ABOUT THIS EXERCISE
Scan the listing below for the string "that" and copy each line where it turns up.
----------
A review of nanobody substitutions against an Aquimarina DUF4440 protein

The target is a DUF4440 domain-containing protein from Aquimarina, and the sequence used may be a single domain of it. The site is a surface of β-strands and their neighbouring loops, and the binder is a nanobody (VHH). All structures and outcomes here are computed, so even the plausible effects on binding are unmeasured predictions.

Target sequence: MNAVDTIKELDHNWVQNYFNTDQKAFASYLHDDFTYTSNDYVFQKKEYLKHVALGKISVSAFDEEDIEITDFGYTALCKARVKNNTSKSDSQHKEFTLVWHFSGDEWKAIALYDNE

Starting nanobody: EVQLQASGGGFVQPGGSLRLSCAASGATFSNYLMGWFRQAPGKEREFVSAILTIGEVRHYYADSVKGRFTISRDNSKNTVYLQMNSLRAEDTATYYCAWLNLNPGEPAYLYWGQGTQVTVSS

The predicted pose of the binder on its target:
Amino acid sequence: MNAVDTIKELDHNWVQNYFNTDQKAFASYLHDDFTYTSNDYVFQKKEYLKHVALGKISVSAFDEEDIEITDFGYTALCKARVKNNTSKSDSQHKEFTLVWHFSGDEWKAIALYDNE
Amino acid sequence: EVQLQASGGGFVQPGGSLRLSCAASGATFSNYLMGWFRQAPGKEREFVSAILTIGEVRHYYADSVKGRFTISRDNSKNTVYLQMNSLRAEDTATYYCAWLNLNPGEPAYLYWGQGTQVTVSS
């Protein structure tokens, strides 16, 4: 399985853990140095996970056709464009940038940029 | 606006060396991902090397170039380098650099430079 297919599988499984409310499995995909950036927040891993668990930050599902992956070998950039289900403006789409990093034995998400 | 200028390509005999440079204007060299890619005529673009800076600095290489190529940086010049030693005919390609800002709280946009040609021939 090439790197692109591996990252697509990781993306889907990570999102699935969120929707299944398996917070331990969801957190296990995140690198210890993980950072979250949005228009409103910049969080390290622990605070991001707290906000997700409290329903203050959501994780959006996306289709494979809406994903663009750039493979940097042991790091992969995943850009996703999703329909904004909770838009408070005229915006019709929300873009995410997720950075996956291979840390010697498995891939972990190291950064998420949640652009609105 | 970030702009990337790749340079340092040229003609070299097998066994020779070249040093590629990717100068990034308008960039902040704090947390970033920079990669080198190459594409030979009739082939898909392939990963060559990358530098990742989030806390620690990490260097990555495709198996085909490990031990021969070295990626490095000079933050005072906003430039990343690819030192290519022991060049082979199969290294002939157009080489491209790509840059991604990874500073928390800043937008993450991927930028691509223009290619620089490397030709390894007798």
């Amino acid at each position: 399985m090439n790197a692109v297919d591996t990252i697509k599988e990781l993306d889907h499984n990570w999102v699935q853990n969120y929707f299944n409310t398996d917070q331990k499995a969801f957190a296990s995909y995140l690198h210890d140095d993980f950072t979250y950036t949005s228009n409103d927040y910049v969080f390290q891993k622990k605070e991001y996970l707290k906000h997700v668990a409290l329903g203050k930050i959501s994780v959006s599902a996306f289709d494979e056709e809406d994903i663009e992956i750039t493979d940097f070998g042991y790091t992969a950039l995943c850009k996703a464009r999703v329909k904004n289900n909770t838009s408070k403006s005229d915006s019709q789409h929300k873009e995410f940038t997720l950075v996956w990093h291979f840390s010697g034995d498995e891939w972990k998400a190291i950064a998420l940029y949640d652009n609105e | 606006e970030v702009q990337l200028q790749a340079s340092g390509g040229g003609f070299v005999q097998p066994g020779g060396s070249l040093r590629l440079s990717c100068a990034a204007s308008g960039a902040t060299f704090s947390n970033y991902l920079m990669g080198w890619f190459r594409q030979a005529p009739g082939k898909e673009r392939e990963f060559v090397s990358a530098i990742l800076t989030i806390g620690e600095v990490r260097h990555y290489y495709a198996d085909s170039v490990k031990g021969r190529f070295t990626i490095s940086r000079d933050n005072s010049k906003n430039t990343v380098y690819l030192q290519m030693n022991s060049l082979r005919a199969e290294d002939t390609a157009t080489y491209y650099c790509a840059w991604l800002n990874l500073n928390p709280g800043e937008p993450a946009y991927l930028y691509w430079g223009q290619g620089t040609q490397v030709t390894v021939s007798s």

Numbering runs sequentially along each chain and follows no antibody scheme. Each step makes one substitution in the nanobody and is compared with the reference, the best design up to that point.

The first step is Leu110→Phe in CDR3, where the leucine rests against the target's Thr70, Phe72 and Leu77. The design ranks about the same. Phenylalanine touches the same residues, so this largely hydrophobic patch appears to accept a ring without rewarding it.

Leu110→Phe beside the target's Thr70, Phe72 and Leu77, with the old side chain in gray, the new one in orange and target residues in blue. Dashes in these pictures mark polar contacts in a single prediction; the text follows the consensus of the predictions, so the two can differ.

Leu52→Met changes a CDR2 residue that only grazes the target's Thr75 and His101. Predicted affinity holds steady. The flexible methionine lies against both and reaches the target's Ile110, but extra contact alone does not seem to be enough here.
----------
RESULT OF THIS EXERCISE
Numbering runs sequentially along each chain and follows no antibody scheme. Each step makes one substitution in the nanobody and is compared with the reference, the best design up to that point.
Leu52→Met changes a CDR2 residue that only grazes the target's Thr75 and His101. Predicted affinity holds steady. The flexible methionine lies against both and reaches the target's Ile110, but extra contact alone does not seem to be enough here.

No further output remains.